Een ruggenprik / epiduraal (epidurale analgesie) is een injectie in de onderrug met een combinatie van pijnstillende medicijnen (de medicijnen verschillen per ziekenhuis). Bij deze pijnbehandeling heb je geen pijn meer in je onderlichaam. De anesthesioloog brengt onder plaatselijke verdoving onder in je rug een naald aan, in de ruimte tussen de ruggenwervels; de epidurale ruimte. Tijdens het plaatsen moet je je rug bol maken en stil blijven liggen of zitten (ook tijdens de weeën). Via de naald wordt een dun, soepel slangetje in je rug gebracht. De naald gaat er weer uit, het slangetje blijft zitten. Door dit slangetje krijg je tijdens de hele bevalling pijnstillende medicijnen toegediend. Binnen 15 minuten voel je geen pijn meer. Er ontstaat minder gevoel in de onderbuik en in de benen kan de spierkracht tijdelijk afnemen, om die reden mag je je bed niet meer uitkomen.
Als je wilt zien wat er precies gebeurt tijdens (het zetten van) een ruggenprik, kijk dan naar dit filmpje
Een ruggenprik wordt bijna altijd toegepast tijdens de actieve fase van de ontsluiting. Tijdens de uitdrijving wordt de hoeveelheid verdoving vaak weer teruggebracht zodat je de persweeën beter kunt voelen en actief mee kunt persen.
Lees verder over het verloop van een bevalling.
Voordelen van een ruggenprik
- De meeste vrouwen (95%) voelen helemaal geen pijn meer tijdens de weeën.
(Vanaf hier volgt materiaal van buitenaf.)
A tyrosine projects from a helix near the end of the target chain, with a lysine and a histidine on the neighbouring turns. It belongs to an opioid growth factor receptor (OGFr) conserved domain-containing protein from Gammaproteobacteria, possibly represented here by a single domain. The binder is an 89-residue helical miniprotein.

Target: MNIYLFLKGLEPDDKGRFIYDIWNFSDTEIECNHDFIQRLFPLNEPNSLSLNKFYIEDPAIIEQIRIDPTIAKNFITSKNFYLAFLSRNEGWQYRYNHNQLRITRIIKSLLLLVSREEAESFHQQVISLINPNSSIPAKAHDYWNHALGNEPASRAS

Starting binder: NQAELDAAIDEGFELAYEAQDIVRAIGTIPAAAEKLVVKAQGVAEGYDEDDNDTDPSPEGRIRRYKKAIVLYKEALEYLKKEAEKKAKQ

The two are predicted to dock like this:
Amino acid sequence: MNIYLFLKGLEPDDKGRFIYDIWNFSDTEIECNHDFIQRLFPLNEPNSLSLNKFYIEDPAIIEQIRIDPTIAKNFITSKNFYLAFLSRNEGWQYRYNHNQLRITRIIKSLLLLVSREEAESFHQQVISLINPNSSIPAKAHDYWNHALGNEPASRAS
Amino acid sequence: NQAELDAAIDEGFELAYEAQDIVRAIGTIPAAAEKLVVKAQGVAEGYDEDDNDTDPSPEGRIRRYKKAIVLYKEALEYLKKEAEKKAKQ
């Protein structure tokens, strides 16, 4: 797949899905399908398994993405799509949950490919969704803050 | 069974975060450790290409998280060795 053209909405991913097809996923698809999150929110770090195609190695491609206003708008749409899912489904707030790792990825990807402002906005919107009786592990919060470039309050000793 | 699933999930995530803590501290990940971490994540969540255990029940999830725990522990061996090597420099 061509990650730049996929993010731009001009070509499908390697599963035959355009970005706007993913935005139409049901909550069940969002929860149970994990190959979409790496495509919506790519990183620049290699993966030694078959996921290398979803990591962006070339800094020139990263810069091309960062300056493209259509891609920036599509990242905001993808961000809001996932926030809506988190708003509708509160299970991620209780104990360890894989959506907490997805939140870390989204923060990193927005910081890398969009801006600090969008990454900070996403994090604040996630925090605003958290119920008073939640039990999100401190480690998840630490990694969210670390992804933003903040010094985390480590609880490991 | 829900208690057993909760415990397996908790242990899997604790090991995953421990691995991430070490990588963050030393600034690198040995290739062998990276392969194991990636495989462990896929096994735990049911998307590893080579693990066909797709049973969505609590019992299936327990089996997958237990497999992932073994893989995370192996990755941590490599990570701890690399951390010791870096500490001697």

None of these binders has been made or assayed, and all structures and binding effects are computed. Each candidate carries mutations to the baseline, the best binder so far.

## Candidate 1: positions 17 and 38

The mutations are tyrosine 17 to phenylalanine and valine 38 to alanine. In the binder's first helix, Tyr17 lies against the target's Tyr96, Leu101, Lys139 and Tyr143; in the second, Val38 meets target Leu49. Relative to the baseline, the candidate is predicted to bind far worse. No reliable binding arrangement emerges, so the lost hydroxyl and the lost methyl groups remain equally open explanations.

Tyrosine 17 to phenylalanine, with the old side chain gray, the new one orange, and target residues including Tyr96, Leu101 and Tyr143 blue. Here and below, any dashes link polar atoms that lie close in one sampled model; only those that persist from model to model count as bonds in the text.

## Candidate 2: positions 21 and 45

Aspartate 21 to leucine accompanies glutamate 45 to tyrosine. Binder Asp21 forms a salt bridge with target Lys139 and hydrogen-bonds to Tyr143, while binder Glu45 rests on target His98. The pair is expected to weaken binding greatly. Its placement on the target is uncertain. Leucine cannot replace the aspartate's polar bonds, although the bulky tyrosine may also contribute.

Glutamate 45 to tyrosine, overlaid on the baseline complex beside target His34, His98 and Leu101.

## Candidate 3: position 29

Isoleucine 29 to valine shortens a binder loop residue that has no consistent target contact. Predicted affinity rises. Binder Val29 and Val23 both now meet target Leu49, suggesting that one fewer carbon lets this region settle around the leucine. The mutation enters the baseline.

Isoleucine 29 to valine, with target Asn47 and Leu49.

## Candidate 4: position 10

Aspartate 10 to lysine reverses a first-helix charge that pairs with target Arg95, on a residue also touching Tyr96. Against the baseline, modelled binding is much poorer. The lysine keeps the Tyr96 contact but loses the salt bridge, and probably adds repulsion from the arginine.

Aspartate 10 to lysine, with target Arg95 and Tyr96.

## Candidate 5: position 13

- Voor zover bekend heeft een ruggenprik geen nadelige gevolgen voor het kind of het geven van borstvoeding.
- Een ruggenprik heeft geen invloed op je bewustzijn, je wordt niet slaperig of suf. Daardoor maak je je bevalling helemaal mee.
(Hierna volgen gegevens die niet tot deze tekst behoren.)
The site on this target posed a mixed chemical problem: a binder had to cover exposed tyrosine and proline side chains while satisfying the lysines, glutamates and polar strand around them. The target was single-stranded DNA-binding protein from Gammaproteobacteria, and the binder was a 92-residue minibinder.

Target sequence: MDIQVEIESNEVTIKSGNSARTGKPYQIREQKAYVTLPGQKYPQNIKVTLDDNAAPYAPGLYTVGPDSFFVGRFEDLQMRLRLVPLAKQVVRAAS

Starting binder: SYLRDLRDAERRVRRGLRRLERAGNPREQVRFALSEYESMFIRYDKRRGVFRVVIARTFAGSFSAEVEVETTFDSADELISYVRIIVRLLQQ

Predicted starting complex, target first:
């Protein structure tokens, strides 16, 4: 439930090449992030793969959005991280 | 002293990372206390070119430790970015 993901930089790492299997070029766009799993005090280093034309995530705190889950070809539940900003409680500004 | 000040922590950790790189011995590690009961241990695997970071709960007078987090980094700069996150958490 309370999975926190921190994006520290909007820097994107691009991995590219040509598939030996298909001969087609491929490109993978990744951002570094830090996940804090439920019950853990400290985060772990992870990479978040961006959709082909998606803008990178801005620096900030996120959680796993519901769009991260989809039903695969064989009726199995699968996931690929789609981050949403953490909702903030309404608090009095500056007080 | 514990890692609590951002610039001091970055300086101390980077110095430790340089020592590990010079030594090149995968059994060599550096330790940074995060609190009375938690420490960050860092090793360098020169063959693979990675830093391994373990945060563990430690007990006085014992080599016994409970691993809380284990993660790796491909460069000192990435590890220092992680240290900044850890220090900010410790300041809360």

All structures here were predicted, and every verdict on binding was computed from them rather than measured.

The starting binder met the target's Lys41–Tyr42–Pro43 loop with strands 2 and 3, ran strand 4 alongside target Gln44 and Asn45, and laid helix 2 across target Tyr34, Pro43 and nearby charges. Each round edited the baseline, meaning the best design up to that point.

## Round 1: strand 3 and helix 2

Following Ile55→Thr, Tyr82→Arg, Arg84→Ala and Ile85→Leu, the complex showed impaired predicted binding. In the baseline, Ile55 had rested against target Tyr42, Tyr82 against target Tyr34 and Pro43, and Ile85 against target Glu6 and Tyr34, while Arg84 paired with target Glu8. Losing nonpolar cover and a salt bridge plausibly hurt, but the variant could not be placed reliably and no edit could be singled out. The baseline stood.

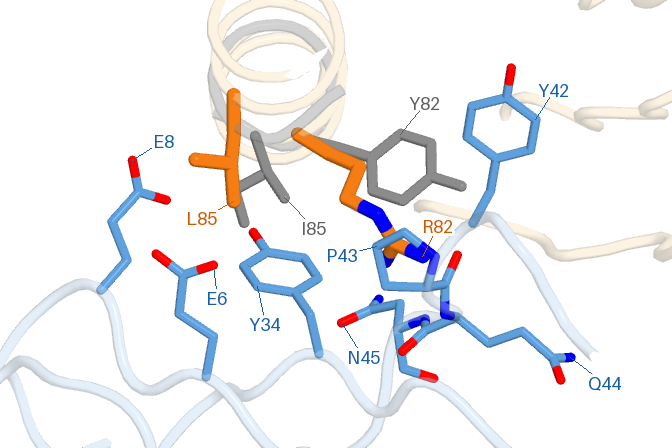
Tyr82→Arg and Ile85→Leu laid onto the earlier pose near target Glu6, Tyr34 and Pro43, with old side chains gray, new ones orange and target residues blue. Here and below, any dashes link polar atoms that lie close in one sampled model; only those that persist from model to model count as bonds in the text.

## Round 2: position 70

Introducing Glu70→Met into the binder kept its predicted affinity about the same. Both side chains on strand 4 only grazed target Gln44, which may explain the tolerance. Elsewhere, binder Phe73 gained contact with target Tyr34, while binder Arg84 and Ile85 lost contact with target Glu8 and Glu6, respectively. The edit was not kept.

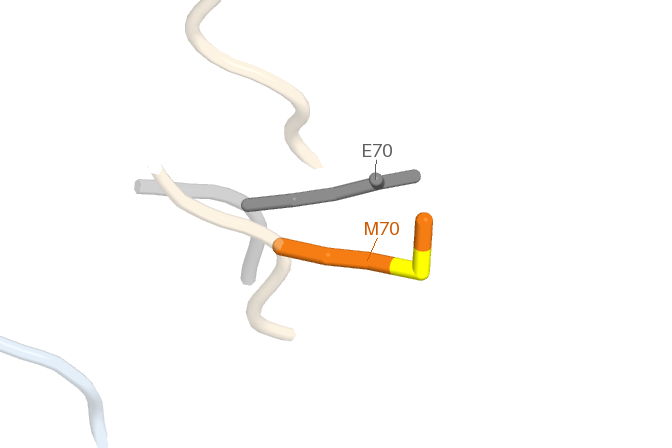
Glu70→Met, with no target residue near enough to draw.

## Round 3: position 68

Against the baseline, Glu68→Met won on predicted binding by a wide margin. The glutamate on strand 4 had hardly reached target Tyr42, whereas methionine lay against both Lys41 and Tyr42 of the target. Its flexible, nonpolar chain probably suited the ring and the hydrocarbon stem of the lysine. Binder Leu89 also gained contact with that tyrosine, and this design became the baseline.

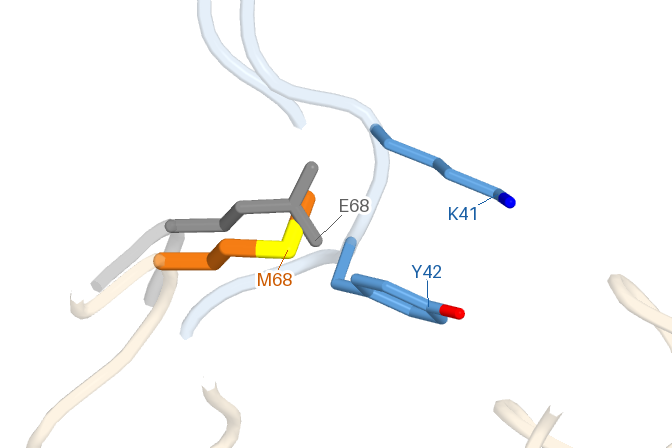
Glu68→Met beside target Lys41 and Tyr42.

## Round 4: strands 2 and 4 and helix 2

- Door de ruggenprik krijg je rust en kan je weer op krachten komen. Door vermindering van pijn en angst kan de ontsluiting sneller verlopen.
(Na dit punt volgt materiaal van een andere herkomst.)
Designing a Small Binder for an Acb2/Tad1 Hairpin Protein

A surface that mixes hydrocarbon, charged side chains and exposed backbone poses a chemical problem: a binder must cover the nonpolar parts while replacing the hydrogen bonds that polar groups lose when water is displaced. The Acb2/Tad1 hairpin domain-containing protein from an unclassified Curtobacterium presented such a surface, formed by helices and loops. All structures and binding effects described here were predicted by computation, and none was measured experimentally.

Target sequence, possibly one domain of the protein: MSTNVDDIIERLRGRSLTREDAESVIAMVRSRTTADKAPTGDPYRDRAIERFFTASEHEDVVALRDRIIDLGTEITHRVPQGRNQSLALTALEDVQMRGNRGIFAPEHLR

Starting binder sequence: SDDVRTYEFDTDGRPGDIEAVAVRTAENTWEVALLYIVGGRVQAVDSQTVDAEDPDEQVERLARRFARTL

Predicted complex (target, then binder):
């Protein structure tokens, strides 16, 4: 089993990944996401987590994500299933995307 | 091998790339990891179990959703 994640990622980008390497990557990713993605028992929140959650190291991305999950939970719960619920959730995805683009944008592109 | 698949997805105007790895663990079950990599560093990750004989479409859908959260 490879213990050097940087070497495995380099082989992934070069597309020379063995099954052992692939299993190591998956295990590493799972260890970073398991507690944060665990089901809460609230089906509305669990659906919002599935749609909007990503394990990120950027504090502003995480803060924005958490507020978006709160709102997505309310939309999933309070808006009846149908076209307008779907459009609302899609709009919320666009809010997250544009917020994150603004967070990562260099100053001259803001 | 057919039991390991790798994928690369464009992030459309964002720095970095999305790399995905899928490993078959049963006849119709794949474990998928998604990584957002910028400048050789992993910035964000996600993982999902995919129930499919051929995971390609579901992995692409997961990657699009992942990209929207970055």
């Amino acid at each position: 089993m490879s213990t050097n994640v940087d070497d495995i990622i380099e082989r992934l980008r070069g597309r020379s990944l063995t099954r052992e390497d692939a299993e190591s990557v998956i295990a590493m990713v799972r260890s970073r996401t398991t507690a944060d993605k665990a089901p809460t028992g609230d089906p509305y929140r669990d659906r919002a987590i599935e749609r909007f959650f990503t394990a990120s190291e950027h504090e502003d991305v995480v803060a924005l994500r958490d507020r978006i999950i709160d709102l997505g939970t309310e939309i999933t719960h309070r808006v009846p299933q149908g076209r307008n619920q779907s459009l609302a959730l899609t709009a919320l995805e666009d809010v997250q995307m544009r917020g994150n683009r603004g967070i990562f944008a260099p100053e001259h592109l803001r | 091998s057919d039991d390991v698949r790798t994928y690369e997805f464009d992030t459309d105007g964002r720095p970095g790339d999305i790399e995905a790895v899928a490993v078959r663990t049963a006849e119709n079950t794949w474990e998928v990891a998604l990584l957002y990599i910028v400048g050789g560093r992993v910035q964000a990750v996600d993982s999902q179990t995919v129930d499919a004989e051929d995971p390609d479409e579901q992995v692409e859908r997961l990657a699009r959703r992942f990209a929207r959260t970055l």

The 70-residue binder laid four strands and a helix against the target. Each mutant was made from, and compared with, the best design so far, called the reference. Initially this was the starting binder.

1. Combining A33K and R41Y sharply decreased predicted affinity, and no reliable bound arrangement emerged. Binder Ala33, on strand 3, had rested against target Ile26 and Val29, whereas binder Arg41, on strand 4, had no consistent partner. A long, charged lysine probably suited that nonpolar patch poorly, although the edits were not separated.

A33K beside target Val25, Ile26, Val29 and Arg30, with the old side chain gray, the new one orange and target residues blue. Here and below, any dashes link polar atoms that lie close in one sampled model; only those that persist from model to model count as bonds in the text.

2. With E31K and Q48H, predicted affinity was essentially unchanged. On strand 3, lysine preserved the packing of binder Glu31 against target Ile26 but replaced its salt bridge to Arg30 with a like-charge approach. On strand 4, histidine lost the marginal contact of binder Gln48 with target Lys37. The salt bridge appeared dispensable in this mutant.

Nadelen van een ruggenprik
- Heel soms werkt een ruggenprik maar aan één kant. En bij ongeveer 5% van de vrouwen wordt de pijn niet of nauwelijks minder. Dat kan komen door de plaats waar de naald is ingebracht en de dosering van de medicijnen. Het zetten van de ruggenprik wordt dan soms opnieuw uitgevoerd.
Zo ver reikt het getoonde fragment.